In all instances the total loan-to value (LTV) you can borrow against your home is between 80 or 95 percent (depending on the terms of the lender).
Based on the figures in the previous example:
A complete remortgage up to 90 percent LTV could result in a total amount of £279,000. The borrower would need to repay the mortgage in the full amount (£208,400) and leave an amount of money of around £70,600, which can be later utilized (once all fees associated with it are paid) to make a substantial security deposit for a second home.
Second charge loans, with an institution that is willing to extend up to 95 percent LTV total, will give you the loan amount of 27.77 percent of your home’s value (your equity ), with 5percent remaining in the property, which would give you an overall LTV for each mortgage of 95 percent). This would be £86,087. The second charge will not need to be repaid of the original mortgage , and it would reduce any early repayment charges you’re responsible for.
Refraining from early repayment charges doesn’t mean that a second charge is the only option the factors that influence the terms of your deal such as interest rate, affordability and terms are all relevant when you’re looking for a refinancing.
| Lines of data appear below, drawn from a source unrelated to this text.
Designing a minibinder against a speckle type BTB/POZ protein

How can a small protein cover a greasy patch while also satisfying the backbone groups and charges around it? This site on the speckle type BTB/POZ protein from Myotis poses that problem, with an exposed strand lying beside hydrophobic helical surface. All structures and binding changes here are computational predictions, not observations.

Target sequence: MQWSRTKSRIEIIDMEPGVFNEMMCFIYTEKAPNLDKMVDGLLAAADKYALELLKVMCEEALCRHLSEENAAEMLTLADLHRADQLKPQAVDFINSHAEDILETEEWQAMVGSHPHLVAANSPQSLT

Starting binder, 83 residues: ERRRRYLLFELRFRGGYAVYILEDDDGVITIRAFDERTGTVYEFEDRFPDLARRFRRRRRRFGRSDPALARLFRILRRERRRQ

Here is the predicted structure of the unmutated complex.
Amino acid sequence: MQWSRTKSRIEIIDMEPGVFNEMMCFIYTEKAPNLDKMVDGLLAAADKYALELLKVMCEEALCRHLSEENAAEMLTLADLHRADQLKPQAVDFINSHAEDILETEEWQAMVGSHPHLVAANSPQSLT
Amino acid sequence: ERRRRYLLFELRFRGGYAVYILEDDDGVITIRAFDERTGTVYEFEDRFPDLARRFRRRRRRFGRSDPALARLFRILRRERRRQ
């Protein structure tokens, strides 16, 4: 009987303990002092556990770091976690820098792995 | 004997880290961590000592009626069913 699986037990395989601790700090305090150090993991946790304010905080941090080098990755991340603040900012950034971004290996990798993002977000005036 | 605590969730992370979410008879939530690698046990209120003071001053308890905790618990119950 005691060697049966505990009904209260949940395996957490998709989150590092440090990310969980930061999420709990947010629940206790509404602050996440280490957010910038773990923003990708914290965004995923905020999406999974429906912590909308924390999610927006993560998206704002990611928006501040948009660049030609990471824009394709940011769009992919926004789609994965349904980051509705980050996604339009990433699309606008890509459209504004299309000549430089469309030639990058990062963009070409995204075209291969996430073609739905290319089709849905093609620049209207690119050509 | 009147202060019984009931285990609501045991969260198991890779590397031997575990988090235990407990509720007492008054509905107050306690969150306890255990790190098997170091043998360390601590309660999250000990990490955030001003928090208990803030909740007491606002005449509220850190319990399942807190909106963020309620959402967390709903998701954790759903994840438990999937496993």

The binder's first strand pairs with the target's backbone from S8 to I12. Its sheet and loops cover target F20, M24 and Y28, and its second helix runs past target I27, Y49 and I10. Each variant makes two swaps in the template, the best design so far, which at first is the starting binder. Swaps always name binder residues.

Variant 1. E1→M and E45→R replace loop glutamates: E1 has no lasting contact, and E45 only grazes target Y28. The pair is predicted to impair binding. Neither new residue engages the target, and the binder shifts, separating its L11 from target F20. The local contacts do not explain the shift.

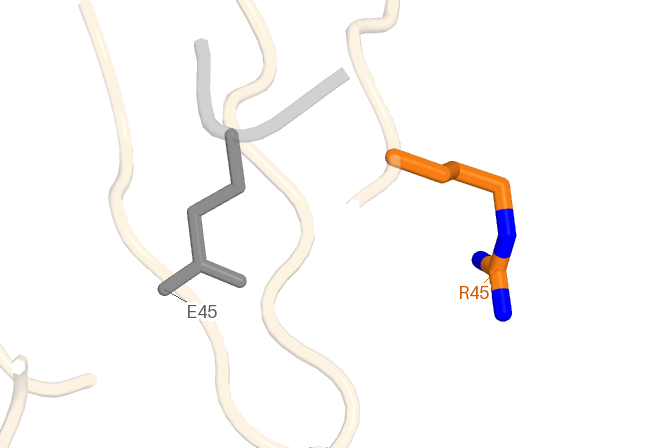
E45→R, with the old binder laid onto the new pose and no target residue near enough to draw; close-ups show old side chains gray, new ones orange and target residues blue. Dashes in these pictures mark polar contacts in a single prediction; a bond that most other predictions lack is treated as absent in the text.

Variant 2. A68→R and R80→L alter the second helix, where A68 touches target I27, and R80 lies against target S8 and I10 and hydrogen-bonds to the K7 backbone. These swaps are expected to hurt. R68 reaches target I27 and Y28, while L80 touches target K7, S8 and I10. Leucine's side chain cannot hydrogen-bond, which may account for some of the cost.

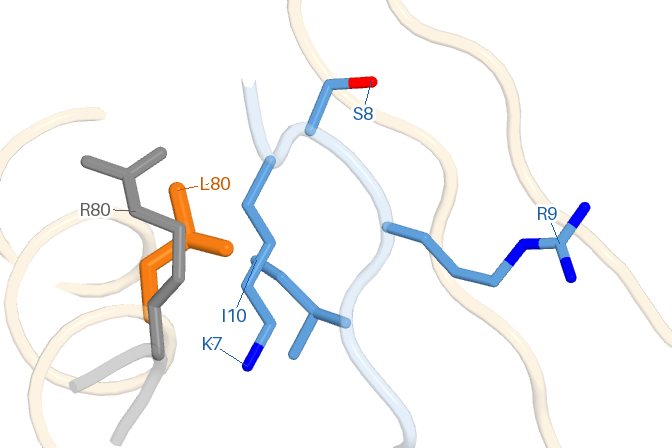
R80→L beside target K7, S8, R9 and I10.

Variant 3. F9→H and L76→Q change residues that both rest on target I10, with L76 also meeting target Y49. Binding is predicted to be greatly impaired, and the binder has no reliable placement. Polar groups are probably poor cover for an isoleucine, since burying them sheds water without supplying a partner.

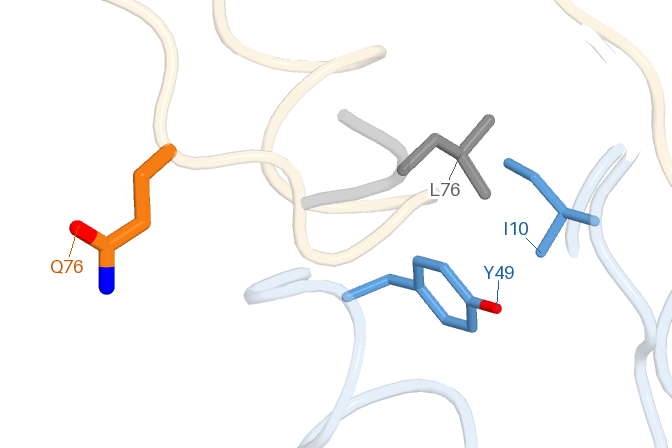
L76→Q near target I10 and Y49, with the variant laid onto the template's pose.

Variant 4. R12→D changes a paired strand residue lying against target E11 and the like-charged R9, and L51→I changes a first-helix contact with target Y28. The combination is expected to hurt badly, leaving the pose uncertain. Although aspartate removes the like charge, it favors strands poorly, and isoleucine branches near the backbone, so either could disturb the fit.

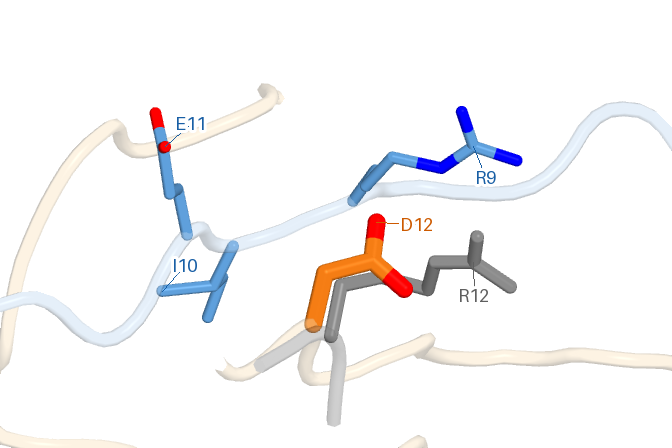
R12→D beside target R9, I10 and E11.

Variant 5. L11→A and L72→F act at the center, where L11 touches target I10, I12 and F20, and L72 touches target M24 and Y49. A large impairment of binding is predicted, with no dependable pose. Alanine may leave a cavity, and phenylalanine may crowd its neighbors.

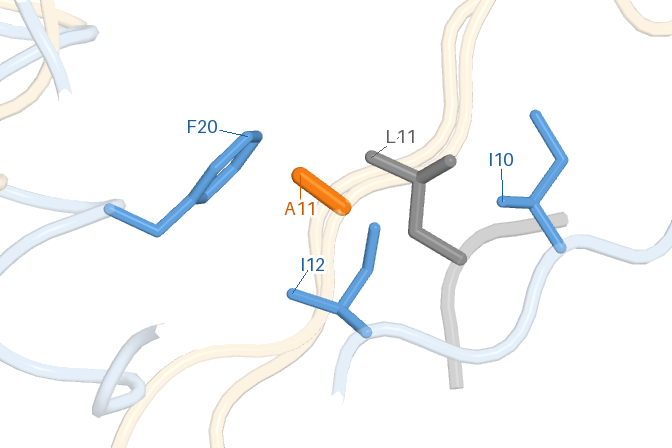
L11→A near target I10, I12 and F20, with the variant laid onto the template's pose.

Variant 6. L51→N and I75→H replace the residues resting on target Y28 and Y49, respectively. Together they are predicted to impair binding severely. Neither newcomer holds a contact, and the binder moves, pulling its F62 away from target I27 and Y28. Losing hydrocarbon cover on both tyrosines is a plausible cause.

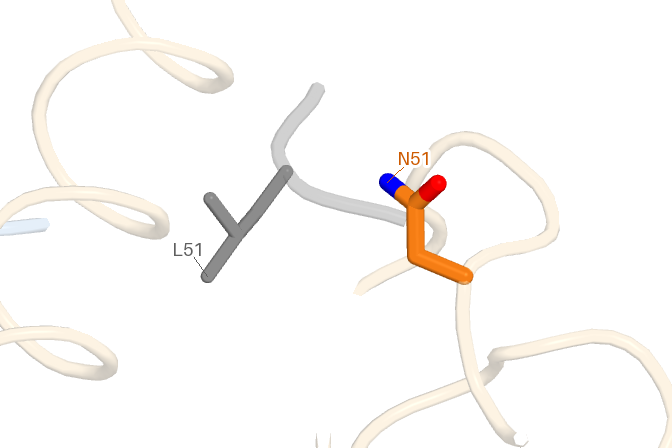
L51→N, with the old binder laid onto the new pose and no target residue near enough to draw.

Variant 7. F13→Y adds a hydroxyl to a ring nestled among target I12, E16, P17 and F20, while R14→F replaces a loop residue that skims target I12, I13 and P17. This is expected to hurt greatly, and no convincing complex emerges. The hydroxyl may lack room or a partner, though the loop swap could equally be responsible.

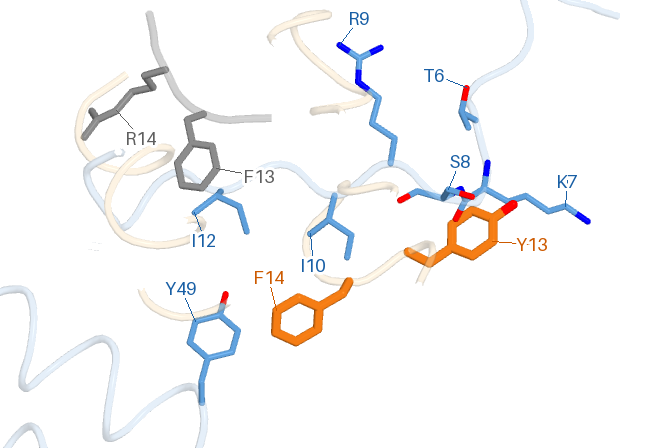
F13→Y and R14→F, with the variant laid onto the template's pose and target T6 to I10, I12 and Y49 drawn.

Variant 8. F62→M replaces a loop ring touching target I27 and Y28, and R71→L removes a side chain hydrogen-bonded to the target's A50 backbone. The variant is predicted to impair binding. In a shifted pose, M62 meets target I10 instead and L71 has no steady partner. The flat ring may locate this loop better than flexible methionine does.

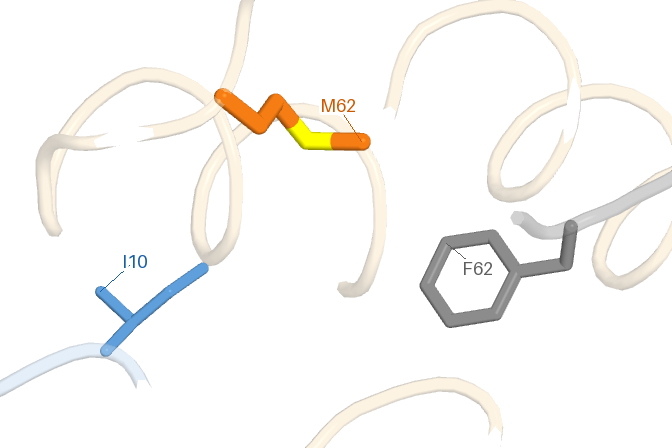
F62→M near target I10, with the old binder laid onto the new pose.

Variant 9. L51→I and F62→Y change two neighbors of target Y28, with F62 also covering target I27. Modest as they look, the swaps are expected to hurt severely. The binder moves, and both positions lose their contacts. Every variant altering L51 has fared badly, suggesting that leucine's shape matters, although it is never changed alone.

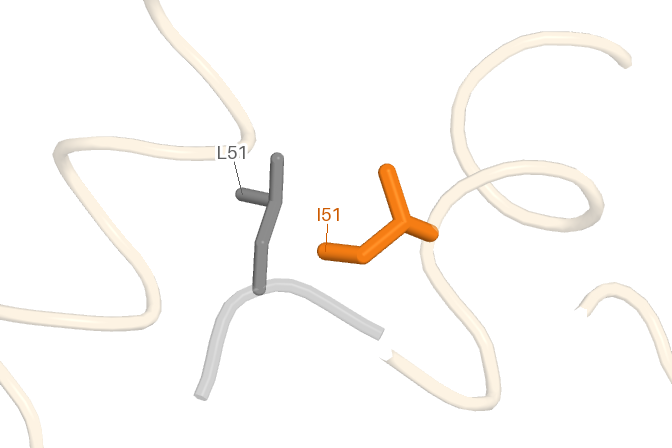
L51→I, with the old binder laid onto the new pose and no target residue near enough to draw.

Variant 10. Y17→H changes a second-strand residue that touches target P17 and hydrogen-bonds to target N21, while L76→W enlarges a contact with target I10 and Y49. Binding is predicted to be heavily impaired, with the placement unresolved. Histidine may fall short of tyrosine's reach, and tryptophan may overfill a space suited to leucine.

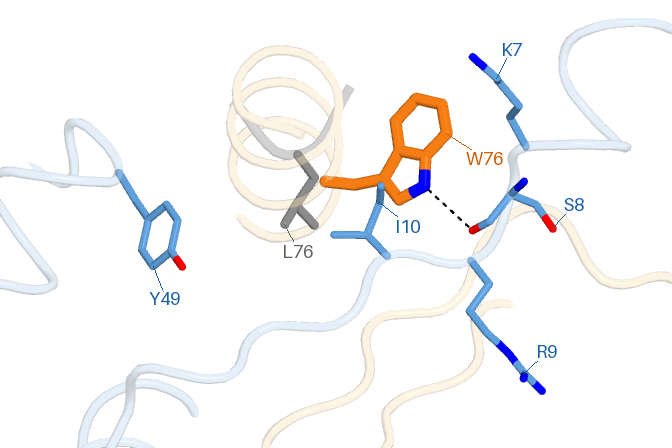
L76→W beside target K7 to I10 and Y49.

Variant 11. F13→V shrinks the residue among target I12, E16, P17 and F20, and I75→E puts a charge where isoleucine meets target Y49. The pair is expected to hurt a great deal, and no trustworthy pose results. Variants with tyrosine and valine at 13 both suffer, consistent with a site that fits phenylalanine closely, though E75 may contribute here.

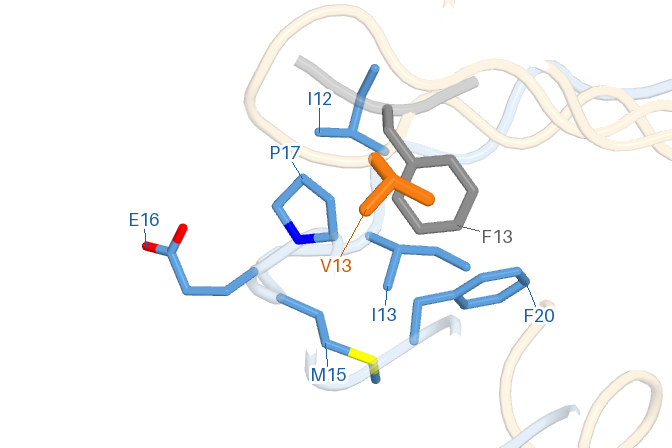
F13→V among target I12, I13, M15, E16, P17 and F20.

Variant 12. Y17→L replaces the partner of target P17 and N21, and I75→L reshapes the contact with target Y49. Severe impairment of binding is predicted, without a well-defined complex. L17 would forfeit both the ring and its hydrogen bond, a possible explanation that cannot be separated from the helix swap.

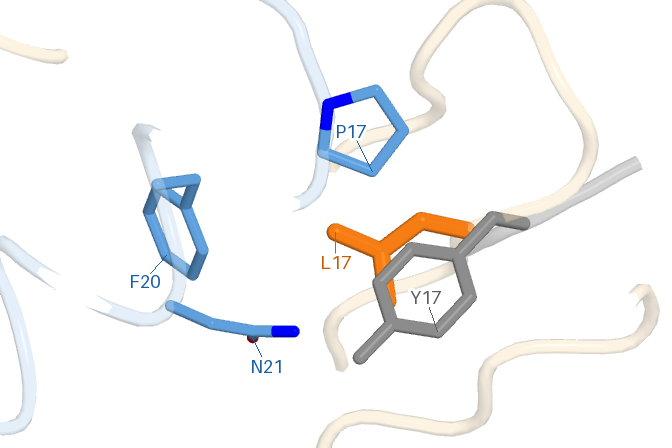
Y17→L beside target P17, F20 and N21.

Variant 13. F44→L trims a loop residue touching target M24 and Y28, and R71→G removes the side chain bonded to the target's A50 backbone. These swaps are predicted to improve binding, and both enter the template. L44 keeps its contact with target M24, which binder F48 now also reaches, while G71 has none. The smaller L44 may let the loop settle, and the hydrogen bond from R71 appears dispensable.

To receive a no-obligation estimate or to get advice to discuss your options, why not call us?
The higher the LTV of your loan, the more flexible your options are and the higher the interest rate you could be expecting.
Your earnings
The amount you can borrow will be determined by the income you earn. Most lenders allow an amount of 4 times your income but some will be able to consider 5x as well as some will stretch up to 6x.
Income doesn’t only refer to your salary, however. Mortgage lenders are prepared to consider your total annual income, which could include everything from steady dividends and bonus payments up to tax credits maintenance, child benefits.
There is a chance to gain an impressive increase in the amount of your loan if you provide careful documentation of your income. It is crucial to be aware of the source for each portion of your earnings since mortgage lenders examine each source in a different way – for instance, many lenders will only look at the 50% of your annual bonuses.
Affordability
Your financial capacity is determined by analyzing your current earnings and subtracting your expenses. This is crucial in the case of remortgages as well as second mortgages because you’ll be taking on the burden of financial responsibility over your current situation.
The mortgage lender must be responsible and want to verify affordability prior to they will consider increasing the amount of any existing mortgage , or considering you for a new one. Simply put, if don’t prove you can pay for the additional cost the application is likely to be denied.
Remortgaging may come with costs – there’s the fees for the lawyer and the agent to take into consideration, but perhaps most importantly , if you’re attempting to repay your mortgage from an earlier date as part of a refinancing plan, you’re likely to be charged early repayment fees.
It is essential to include the cost of these expenses into your plans Our remortgage experts can be of assistance.
With years of expertise, we’re able to examine your costs in detail and recommend solutions that reduce them and help keep costs down in the event that you decide to pursue the possibility of a second mortgage at a later date in the contract.